Task to complete:
From the entries below, gather each line containing the word "alone".

Extracted records:
--
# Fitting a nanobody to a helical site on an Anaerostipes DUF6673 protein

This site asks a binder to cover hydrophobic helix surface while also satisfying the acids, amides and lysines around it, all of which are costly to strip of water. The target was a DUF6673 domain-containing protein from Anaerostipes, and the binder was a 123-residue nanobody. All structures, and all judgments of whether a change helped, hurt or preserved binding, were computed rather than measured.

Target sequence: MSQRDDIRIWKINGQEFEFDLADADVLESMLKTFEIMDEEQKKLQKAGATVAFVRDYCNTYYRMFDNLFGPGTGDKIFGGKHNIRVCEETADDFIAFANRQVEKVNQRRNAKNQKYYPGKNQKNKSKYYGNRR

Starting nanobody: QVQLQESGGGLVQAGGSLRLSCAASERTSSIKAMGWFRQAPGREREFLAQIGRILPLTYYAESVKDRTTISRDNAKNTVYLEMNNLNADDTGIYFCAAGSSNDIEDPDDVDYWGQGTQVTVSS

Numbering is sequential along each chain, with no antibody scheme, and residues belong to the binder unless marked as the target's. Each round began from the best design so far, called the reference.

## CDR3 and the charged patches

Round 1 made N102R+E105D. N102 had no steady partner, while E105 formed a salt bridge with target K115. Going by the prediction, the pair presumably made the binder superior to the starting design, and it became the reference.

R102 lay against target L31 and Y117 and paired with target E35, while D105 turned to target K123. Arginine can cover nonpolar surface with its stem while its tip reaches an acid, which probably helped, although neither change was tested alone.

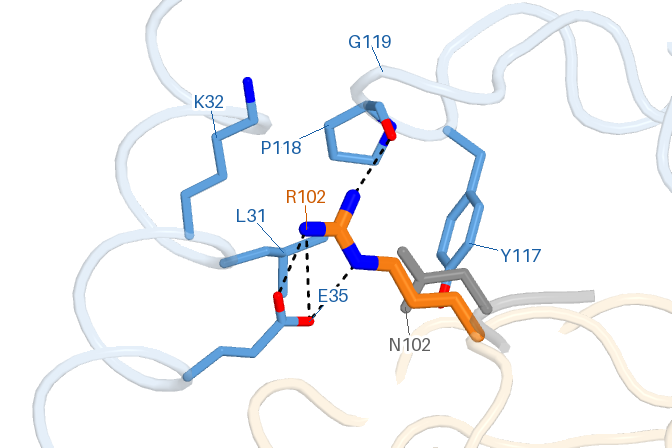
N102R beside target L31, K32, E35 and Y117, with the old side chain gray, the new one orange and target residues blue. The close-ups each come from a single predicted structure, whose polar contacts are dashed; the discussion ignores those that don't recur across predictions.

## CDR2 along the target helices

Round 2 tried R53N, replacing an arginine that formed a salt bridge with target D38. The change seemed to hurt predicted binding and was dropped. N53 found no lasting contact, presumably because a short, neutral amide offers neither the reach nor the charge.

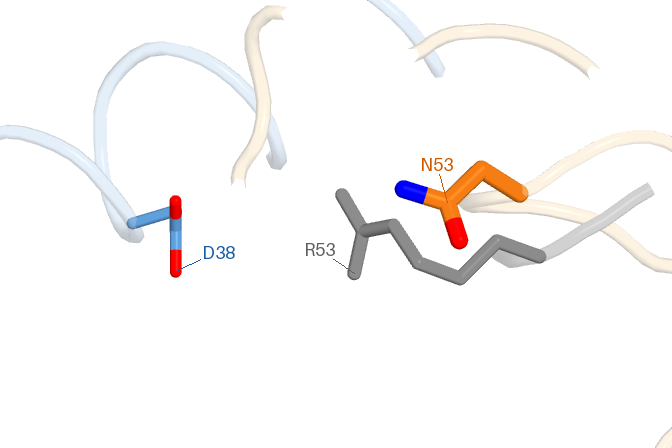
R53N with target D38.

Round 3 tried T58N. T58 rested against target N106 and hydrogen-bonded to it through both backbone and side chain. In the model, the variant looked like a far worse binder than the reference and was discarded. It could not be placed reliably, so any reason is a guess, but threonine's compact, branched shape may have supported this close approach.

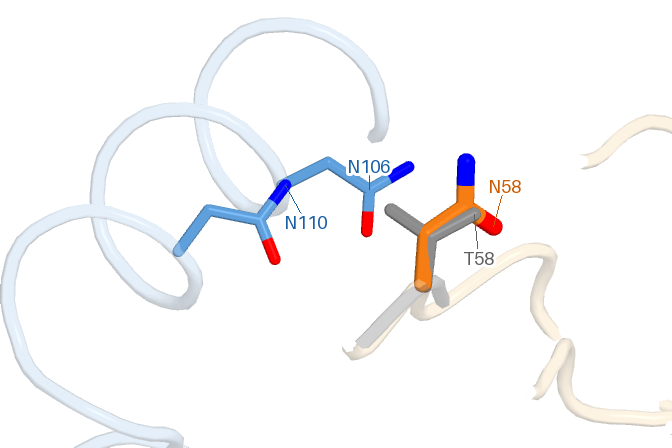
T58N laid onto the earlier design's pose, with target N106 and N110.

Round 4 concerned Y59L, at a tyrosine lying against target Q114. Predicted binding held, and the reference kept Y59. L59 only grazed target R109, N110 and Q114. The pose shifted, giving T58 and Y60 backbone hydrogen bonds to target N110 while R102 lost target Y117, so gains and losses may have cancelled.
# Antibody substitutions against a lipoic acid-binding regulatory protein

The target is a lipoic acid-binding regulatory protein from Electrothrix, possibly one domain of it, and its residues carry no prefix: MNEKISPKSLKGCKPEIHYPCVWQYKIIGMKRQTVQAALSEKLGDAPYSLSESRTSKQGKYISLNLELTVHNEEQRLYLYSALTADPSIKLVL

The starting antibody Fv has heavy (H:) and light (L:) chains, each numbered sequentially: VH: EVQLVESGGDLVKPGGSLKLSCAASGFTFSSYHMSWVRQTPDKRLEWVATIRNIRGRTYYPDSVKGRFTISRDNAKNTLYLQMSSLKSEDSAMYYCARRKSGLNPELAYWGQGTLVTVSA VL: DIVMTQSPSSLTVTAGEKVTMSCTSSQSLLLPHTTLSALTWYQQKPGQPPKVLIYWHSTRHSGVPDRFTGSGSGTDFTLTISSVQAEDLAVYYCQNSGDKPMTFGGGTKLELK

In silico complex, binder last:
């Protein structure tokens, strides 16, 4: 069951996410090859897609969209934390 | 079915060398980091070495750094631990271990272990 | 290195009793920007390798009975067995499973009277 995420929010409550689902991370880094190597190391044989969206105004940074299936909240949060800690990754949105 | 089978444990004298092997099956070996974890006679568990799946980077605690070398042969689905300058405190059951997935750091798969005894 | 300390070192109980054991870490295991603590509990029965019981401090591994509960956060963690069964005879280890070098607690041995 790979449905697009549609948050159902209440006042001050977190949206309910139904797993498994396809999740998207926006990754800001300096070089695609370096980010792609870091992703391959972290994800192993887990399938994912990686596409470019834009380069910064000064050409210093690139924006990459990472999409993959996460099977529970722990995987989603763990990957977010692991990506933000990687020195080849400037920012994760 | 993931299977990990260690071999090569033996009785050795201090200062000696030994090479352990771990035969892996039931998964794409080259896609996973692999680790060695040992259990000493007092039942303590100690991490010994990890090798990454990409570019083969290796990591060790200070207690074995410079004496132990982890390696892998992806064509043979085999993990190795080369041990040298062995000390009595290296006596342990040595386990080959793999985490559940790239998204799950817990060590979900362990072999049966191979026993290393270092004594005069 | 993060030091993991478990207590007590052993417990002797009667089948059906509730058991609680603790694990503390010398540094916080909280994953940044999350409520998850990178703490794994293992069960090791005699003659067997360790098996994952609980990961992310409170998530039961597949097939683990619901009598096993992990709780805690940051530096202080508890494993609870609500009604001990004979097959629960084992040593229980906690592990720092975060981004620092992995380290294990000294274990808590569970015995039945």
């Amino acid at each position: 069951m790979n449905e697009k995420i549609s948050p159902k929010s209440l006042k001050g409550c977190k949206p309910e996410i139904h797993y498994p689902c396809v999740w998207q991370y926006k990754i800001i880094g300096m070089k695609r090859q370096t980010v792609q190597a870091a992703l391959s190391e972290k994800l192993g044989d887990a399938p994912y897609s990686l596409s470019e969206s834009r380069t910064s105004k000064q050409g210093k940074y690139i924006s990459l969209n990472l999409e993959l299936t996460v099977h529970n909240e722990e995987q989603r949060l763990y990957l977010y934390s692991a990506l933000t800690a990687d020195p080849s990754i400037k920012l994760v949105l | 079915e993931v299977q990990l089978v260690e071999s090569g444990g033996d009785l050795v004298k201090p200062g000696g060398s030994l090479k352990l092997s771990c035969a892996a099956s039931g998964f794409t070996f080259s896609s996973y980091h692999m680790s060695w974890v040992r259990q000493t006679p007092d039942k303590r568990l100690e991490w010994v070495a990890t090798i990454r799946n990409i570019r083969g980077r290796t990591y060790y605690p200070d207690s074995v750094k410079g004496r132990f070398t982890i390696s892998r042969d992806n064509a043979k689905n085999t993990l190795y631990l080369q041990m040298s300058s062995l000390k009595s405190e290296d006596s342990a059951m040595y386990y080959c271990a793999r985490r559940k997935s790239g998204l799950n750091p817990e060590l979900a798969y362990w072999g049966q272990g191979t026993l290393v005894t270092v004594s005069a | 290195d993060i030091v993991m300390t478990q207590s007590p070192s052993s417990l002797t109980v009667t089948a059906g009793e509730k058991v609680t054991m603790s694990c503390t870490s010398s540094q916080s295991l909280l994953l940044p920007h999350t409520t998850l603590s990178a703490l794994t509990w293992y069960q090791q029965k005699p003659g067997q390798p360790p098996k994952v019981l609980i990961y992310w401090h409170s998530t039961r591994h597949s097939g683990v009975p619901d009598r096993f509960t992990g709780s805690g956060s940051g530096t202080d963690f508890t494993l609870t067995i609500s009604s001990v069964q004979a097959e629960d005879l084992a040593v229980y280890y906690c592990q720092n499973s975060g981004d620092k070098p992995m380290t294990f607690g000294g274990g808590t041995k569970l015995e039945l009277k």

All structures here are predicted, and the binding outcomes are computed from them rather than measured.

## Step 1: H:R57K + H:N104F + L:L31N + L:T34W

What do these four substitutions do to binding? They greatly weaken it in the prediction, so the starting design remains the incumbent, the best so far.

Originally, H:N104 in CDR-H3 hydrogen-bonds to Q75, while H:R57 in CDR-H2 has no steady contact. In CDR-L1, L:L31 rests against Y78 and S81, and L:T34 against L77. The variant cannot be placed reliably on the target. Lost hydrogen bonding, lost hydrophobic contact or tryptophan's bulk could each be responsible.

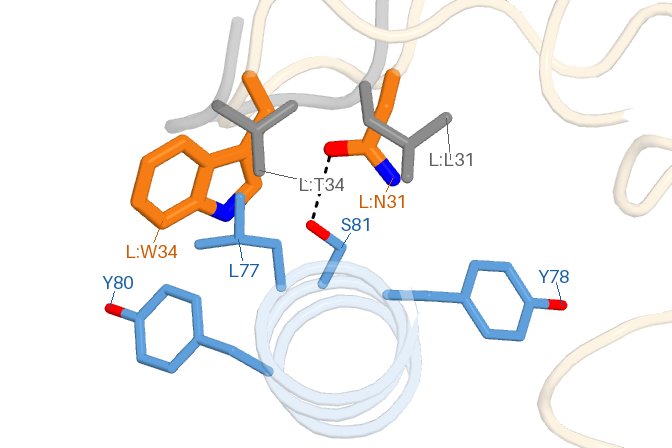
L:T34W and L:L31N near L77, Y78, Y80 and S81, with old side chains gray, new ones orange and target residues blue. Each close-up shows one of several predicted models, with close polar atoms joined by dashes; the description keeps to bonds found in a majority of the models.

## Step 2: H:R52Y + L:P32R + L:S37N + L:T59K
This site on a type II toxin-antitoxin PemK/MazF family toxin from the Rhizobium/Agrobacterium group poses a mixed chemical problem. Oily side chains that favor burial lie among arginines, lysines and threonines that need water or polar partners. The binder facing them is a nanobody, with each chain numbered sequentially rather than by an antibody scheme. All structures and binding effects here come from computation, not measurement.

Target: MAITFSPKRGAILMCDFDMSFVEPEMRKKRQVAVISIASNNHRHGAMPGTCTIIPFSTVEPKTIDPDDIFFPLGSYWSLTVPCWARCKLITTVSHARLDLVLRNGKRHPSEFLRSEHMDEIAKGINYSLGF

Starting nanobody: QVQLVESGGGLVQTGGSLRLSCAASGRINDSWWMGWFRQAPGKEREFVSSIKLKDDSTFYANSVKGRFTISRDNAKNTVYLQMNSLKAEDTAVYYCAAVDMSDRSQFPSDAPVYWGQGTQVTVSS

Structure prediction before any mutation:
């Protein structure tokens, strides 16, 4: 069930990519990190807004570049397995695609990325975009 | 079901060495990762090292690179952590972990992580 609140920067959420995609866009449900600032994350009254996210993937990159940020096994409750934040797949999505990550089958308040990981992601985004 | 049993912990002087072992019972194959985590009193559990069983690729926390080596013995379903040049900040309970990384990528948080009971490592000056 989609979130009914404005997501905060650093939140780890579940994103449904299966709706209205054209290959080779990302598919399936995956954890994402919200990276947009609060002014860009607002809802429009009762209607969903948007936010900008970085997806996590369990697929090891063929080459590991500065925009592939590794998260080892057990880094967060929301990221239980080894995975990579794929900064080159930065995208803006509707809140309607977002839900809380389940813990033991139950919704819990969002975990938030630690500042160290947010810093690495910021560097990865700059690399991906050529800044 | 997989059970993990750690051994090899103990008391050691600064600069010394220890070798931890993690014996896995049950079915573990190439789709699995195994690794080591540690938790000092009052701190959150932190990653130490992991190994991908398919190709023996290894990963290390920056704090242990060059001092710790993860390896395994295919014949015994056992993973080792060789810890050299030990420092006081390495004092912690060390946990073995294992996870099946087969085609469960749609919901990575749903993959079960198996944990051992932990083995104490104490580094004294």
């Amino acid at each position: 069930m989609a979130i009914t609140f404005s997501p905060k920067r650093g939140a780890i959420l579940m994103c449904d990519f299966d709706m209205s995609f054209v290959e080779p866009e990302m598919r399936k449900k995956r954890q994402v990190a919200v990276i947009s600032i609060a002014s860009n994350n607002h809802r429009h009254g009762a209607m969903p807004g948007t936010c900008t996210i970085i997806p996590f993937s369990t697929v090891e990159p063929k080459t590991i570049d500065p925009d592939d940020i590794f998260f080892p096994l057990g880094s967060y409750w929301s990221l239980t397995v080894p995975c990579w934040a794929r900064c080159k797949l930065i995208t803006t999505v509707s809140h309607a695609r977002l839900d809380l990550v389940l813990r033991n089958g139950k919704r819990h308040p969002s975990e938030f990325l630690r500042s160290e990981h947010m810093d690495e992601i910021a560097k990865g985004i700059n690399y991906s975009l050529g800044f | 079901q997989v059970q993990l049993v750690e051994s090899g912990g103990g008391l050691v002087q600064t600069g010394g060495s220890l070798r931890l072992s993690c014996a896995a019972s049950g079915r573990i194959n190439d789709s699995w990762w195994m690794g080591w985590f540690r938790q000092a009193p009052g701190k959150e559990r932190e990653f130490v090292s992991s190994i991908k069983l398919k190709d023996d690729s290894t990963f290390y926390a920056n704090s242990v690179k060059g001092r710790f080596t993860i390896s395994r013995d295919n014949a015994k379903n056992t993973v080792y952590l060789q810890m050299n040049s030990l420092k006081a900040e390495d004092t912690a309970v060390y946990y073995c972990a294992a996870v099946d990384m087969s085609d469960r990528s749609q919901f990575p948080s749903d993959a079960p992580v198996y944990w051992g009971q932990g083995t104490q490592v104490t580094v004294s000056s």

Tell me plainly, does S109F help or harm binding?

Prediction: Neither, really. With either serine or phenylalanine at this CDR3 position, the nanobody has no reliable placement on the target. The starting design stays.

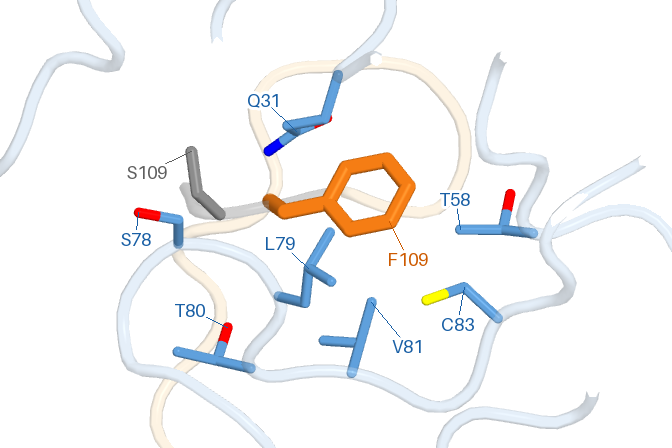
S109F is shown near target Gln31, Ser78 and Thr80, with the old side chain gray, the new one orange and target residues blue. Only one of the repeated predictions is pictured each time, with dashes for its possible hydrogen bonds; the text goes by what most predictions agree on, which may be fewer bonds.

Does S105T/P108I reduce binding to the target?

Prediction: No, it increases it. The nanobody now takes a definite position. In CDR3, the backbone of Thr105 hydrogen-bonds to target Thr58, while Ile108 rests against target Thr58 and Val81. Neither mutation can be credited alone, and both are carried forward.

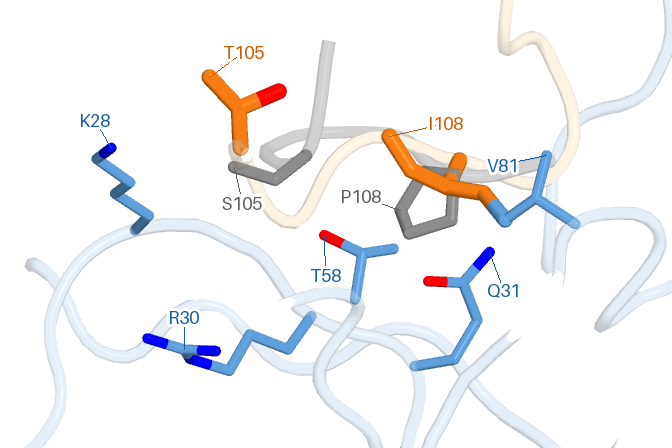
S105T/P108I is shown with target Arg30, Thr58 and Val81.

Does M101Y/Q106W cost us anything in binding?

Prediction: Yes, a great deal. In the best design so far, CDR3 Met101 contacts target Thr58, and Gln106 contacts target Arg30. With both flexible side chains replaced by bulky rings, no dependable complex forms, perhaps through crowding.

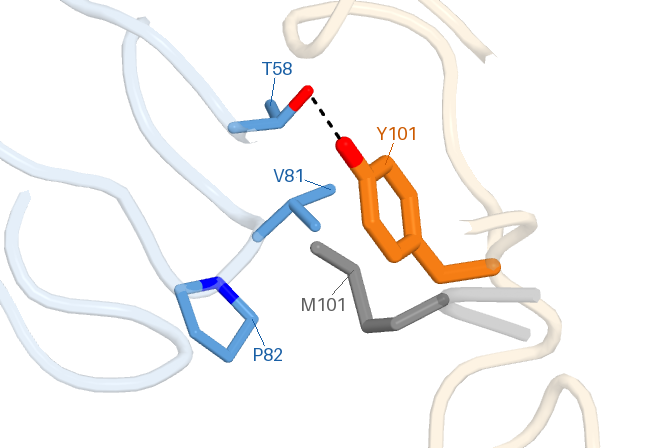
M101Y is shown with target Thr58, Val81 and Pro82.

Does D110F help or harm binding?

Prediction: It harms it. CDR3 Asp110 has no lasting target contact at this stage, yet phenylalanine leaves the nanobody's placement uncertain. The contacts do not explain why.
--
Solution for this task:
R102 lay against target L31 and Y117 and paired with target E35, while D105 turned to target K123. Arginine can cover nonpolar surface with its stem while its tip reaches an acid, which probably helped, although neither change was tested alone.
Prediction: No, it increases it. The nanobody now takes a definite position. In CDR3, the backbone of Thr105 hydrogen-bonds to target Thr58, while Ile108 rests against target Thr58 and Val81. Neither mutation can be credited alone, and both are carried forward.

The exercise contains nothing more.